[Opening EXTRACTED MATERIAL section]

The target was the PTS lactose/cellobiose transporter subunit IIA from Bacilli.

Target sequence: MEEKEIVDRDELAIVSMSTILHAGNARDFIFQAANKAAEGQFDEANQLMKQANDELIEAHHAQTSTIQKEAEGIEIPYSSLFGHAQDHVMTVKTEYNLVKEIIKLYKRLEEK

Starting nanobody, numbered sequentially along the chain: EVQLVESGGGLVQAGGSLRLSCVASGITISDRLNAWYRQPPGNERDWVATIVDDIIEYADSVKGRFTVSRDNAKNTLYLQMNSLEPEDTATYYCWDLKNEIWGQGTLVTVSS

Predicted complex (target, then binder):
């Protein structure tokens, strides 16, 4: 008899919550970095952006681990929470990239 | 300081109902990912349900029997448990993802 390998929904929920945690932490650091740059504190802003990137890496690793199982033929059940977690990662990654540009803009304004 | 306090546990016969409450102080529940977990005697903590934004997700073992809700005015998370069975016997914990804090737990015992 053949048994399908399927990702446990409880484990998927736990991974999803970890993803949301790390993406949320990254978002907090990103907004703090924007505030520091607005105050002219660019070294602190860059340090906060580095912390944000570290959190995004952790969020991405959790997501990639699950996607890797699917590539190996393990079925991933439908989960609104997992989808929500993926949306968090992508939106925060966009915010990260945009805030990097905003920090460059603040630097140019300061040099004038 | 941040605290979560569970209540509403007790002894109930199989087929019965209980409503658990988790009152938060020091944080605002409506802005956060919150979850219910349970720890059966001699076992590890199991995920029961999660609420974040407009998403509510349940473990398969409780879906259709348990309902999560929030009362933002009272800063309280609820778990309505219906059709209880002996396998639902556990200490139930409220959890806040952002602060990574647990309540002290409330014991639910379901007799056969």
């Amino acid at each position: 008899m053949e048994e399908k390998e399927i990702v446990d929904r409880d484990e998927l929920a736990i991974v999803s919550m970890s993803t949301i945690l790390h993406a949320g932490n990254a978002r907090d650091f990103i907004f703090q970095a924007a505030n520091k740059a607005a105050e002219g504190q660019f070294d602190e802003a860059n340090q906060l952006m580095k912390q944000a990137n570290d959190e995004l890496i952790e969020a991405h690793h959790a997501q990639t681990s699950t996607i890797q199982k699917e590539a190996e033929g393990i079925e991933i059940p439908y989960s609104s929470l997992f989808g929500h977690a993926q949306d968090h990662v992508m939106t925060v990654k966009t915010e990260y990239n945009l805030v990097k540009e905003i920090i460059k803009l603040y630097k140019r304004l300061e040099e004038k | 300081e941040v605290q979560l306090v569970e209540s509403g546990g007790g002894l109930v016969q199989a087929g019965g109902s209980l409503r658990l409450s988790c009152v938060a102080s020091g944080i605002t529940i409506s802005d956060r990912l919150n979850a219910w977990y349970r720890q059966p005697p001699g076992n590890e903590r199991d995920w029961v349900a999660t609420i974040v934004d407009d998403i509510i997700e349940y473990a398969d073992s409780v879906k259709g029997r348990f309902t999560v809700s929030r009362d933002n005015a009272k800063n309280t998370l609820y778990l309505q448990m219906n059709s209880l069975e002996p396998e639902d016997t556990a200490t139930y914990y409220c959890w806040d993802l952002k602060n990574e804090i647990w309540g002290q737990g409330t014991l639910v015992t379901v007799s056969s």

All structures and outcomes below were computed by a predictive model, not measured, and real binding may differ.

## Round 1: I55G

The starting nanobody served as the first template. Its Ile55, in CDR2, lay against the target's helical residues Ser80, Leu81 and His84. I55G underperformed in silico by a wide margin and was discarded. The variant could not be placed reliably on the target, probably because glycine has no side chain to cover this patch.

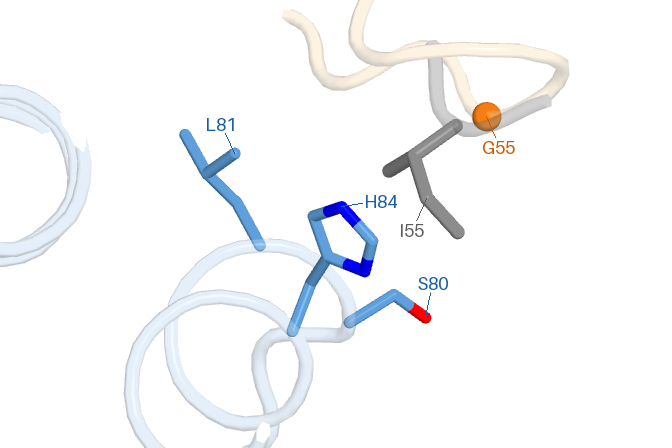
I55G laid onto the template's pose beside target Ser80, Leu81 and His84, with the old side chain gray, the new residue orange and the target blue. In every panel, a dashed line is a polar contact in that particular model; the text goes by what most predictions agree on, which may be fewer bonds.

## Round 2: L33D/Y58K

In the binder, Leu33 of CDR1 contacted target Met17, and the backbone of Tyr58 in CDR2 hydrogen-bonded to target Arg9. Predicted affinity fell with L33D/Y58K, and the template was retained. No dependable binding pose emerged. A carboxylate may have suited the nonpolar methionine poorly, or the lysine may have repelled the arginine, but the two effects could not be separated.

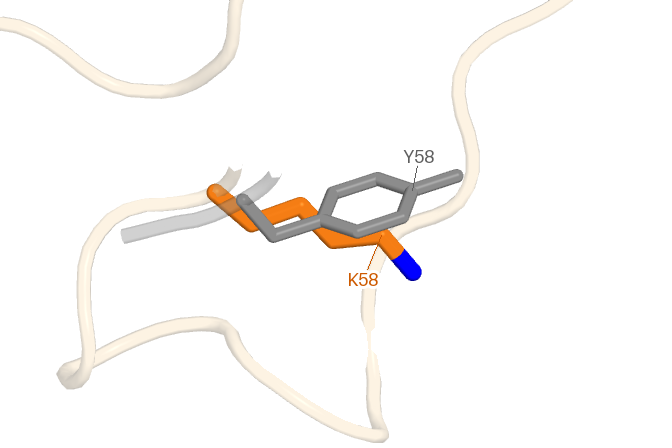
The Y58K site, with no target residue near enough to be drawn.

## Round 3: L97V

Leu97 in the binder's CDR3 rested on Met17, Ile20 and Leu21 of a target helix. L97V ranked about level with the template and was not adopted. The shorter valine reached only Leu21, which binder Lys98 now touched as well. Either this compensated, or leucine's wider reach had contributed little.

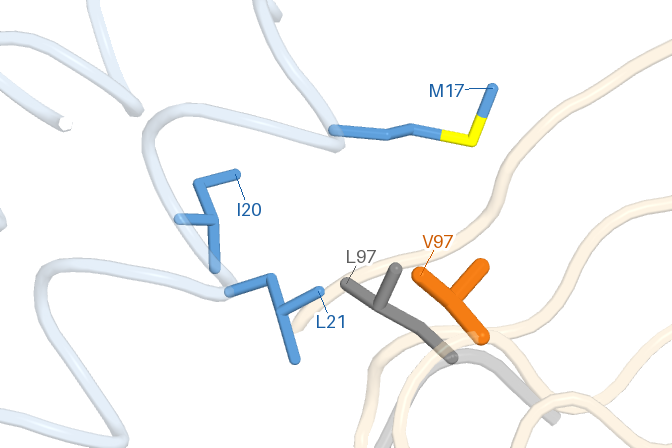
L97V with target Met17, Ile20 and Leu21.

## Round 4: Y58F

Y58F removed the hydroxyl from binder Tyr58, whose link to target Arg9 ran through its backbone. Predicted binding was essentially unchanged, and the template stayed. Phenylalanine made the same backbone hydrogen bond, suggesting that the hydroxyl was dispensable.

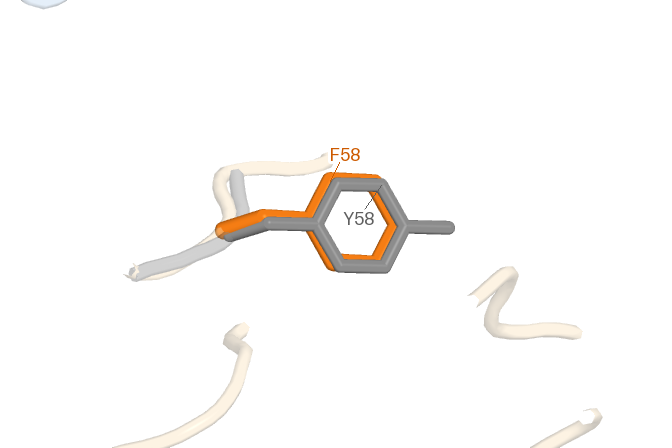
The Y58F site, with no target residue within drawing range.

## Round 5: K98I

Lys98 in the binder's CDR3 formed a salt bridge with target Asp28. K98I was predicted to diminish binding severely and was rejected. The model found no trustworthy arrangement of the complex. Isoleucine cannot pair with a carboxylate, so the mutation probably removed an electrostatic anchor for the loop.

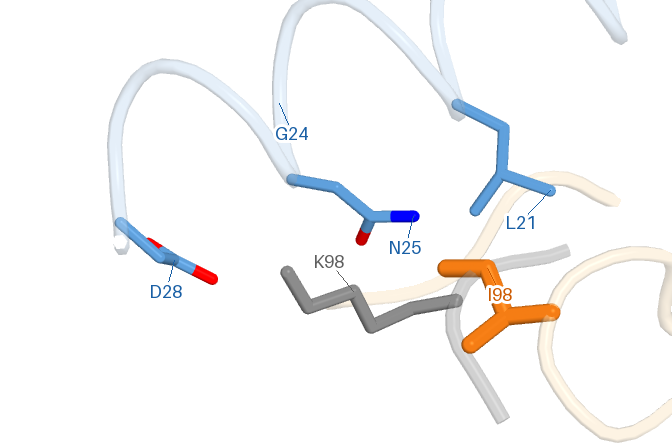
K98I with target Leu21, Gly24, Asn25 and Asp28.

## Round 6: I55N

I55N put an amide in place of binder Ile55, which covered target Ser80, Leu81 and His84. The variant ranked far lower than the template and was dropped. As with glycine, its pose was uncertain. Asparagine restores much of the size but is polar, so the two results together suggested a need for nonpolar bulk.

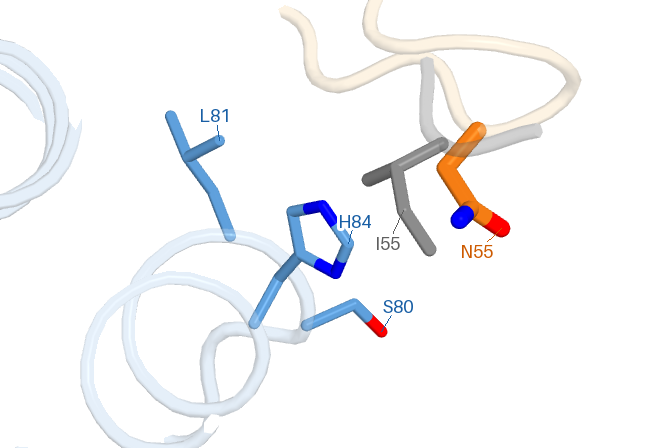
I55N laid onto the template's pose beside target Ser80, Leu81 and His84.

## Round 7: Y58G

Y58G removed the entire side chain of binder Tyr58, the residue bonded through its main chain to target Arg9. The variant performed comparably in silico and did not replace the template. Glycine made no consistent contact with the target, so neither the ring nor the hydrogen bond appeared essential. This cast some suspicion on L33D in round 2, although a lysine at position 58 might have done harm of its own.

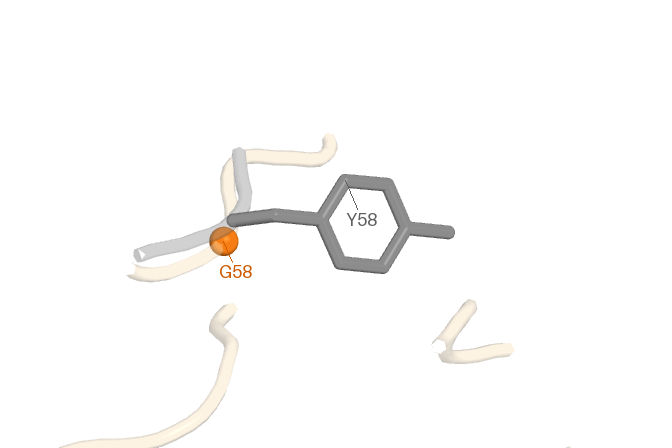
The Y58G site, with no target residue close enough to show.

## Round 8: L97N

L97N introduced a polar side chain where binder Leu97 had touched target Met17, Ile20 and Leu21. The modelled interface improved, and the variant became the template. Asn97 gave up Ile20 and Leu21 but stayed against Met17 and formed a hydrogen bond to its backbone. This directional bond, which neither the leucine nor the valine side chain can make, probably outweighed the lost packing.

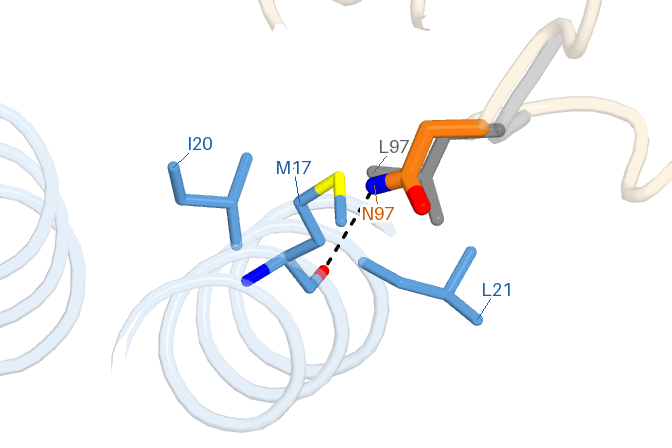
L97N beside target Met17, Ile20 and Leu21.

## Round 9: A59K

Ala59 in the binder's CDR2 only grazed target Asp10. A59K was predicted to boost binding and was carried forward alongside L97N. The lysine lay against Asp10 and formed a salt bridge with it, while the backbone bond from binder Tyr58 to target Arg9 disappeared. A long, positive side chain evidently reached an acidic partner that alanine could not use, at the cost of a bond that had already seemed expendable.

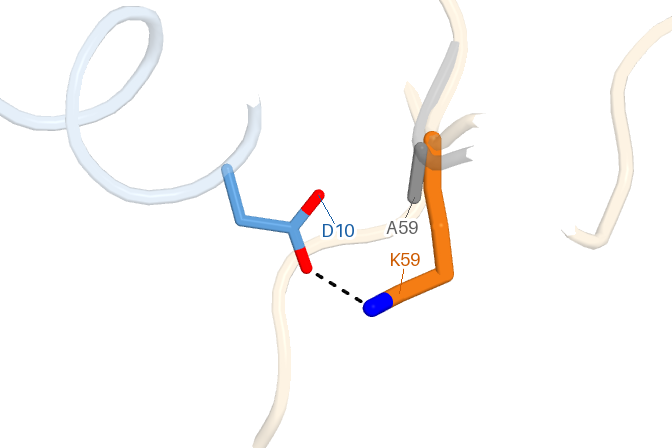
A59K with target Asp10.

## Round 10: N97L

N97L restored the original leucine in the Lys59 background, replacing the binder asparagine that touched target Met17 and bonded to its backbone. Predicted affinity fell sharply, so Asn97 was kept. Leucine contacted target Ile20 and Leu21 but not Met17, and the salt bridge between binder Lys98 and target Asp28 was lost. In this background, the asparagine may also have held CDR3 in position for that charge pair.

[Closing EXTRACTED MATERIAL section]

## WHAT IS REQUIRED
Reproduce each entry precisely. Leave the pictures out.

## RESPONSE FOR THIS EXERCISE
The target was the PTS lactose/cellobiose transporter subunit IIA from Bacilli.

Target sequence: MEEKEIVDRDELAIVSMSTILHAGNARDFIFQAANKAAEGQFDEANQLMKQANDELIEAHHAQTSTIQKEAEGIEIPYSSLFGHAQDHVMTVKTEYNLVKEIIKLYKRLEEK

Starting nanobody, numbered sequentially along the chain: EVQLVESGGGLVQAGGSLRLSCVASGITISDRLNAWYRQPPGNERDWVATIVDDIIEYADSVKGRFTVSRDNAKNTLYLQMNSLEPEDTATYYCWDLKNEIWGQGTLVTVSS

Predicted complex (target, then binder):
């Protein structure tokens, strides 16, 4: 008899919550970095952006681990929470990239 | 300081109902990912349900029997448990993802 390998929904929920945690932490650091740059504190802003990137890496690793199982033929059940977690990662990654540009803009304004 | 306090546990016969409450102080529940977990005697903590934004997700073992809700005015998370069975016997914990804090737990015992 053949048994399908399927990702446990409880484990998927736990991974999803970890993803949301790390993406949320990254978002907090990103907004703090924007505030520091607005105050002219660019070294602190860059340090906060580095912390944000570290959190995004952790969020991405959790997501990639699950996607890797699917590539190996393990079925991933439908989960609104997992989808929500993926949306968090992508939106925060966009915010990260945009805030990097905003920090460059603040630097140019300061040099004038 | 941040605290979560569970209540509403007790002894109930199989087929019965209980409503658990988790009152938060020091944080605002409506802005956060919150979850219910349970720890059966001699076992590890199991995920029961999660609420974040407009998403509510349940473990398969409780879906259709348990309902999560929030009362933002009272800063309280609820778990309505219906059709209880002996396998639902556990200490139930409220959890806040952002602060990574647990309540002290409330014991639910379901007799056969």
């Amino acid at each position: 008899m053949e048994e399908k390998e399927i990702v446990d929904r409880d484990e998927l929920a736990i991974v999803s919550m970890s993803t949301i945690l790390h993406a949320g932490n990254a978002r907090d650091f990103i907004f703090q970095a924007a505030n520091k740059a607005a105050e002219g504190q660019f070294d602190e802003a860059n340090q906060l952006m580095k912390q944000a990137n570290d959190e995004l890496i952790e969020a991405h690793h959790a997501q990639t681990s699950t996607i890797q199982k699917e590539a190996e033929g393990i079925e991933i059940p439908y989960s609104s929470l997992f989808g929500h977690a993926q949306d968090h990662v992508m939106t925060v990654k966009t915010e990260y990239n945009l805030v990097k540009e905003i920090i460059k803009l603040y630097k140019r304004l300061e040099e004038k | 300081e941040v605290q979560l306090v569970e209540s509403g546990g007790g002894l109930v016969q199989a087929g019965g109902s209980l409503r658990l409450s988790c009152v938060a102080s020091g944080i605002t529940i409506s802005d956060r990912l919150n979850a219910w977990y349970r720890q059966p005697p001699g076992n590890e903590r199991d995920w029961v349900a999660t609420i974040v934004d407009d998403i509510i997700e349940y473990a398969d073992s409780v879906k259709g029997r348990f309902t999560v809700s929030r009362d933002n005015a009272k800063n309280t998370l609820y778990l309505q448990m219906n059709s209880l069975e002996p396998e639902d016997t556990a200490t139930y914990y409220c959890w806040d993802l952002k602060n990574e804090i647990w309540g002290q737990g409330t014991l639910v015992t379901v007799s056969s």

All structures and outcomes below were computed by a predictive model, not measured, and real binding may differ.

## Round 1: I55G

The starting nanobody served as the first template. Its Ile55, in CDR2, lay against the target's helical residues Ser80, Leu81 and His84. I55G underperformed in silico by a wide margin and was discarded. The variant could not be placed reliably on the target, probably because glycine has no side chain to cover this patch.

I55G laid onto the template's pose beside target Ser80, Leu81 and His84, with the old side chain gray, the new residue orange and the target blue. In every panel, a dashed line is a polar contact in that particular model; the text goes by what most predictions agree on, which may be fewer bonds.

## Round 2: L33D/Y58K

In the binder, Leu33 of CDR1 contacted target Met17, and the backbone of Tyr58 in CDR2 hydrogen-bonded to target Arg9. Predicted affinity fell with L33D/Y58K, and the template was retained. No dependable binding pose emerged. A carboxylate may have suited the nonpolar methionine poorly, or the lysine may have repelled the arginine, but the two effects could not be separated.

The Y58K site, with no target residue near enough to be drawn.

## Round 3: L97V

Leu97 in the binder's CDR3 rested on Met17, Ile20 and Leu21 of a target helix. L97V ranked about level with the template and was not adopted. The shorter valine reached only Leu21, which binder Lys98 now touched as well. Either this compensated, or leucine's wider reach had contributed little.

L97V with target Met17, Ile20 and Leu21.

## Round 4: Y58F

Y58F removed the hydroxyl from binder Tyr58, whose link to target Arg9 ran through its backbone. Predicted binding was essentially unchanged, and the template stayed. Phenylalanine made the same backbone hydrogen bond, suggesting that the hydroxyl was dispensable.

The Y58F site, with no target residue within drawing range.

## Round 5: K98I

Lys98 in the binder's CDR3 formed a salt bridge with target Asp28. K98I was predicted to diminish binding severely and was rejected. The model found no trustworthy arrangement of the complex. Isoleucine cannot pair with a carboxylate, so the mutation probably removed an electrostatic anchor for the loop.

K98I with target Leu21, Gly24, Asn25 and Asp28.

## Round 6: I55N

I55N put an amide in place of binder Ile55, which covered target Ser80, Leu81 and His84. The variant ranked far lower than the template and was dropped. As with glycine, its pose was uncertain. Asparagine restores much of the size but is polar, so the two results together suggested a need for nonpolar bulk.

I55N laid onto the template's pose beside target Ser80, Leu81 and His84.

## Round 7: Y58G

Y58G removed the entire side chain of binder Tyr58, the residue bonded through its main chain to target Arg9. The variant performed comparably in silico and did not replace the template. Glycine made no consistent contact with the target, so neither the ring nor the hydrogen bond appeared essential. This cast some suspicion on L33D in round 2, although a lysine at position 58 might have done harm of its own.

The Y58G site, with no target residue close enough to show.

## Round 8: L97N

L97N introduced a polar side chain where binder Leu97 had touched target Met17, Ile20 and Leu21. The modelled interface improved, and the variant became the template. Asn97 gave up Ile20 and Leu21 but stayed against Met17 and formed a hydrogen bond to its backbone. This directional bond, which neither the leucine nor the valine side chain can make, probably outweighed the lost packing.

L97N beside target Met17, Ile20 and Leu21.

## Round 9: A59K

Ala59 in the binder's CDR2 only grazed target Asp10. A59K was predicted to boost binding and was carried forward alongside L97N. The lysine lay against Asp10 and formed a salt bridge with it, while the backbone bond from binder Tyr58 to target Arg9 disappeared. A long, positive side chain evidently reached an acidic partner that alanine could not use, at the cost of a bond that had already seemed expendable.

A59K with target Asp10.

## Round 10: N97L

N97L restored the original leucine in the Lys59 background, replacing the binder asparagine that touched target Met17 and bonded to its backbone. Predicted affinity fell sharply, so Asn97 was kept. Leucine contacted target Ile20 and Leu21 but not Met17, and the salt bridge between binder Lys98 and target Asp28 was lost. In this background, the asparagine may also have held CDR3 in position for that charge pair.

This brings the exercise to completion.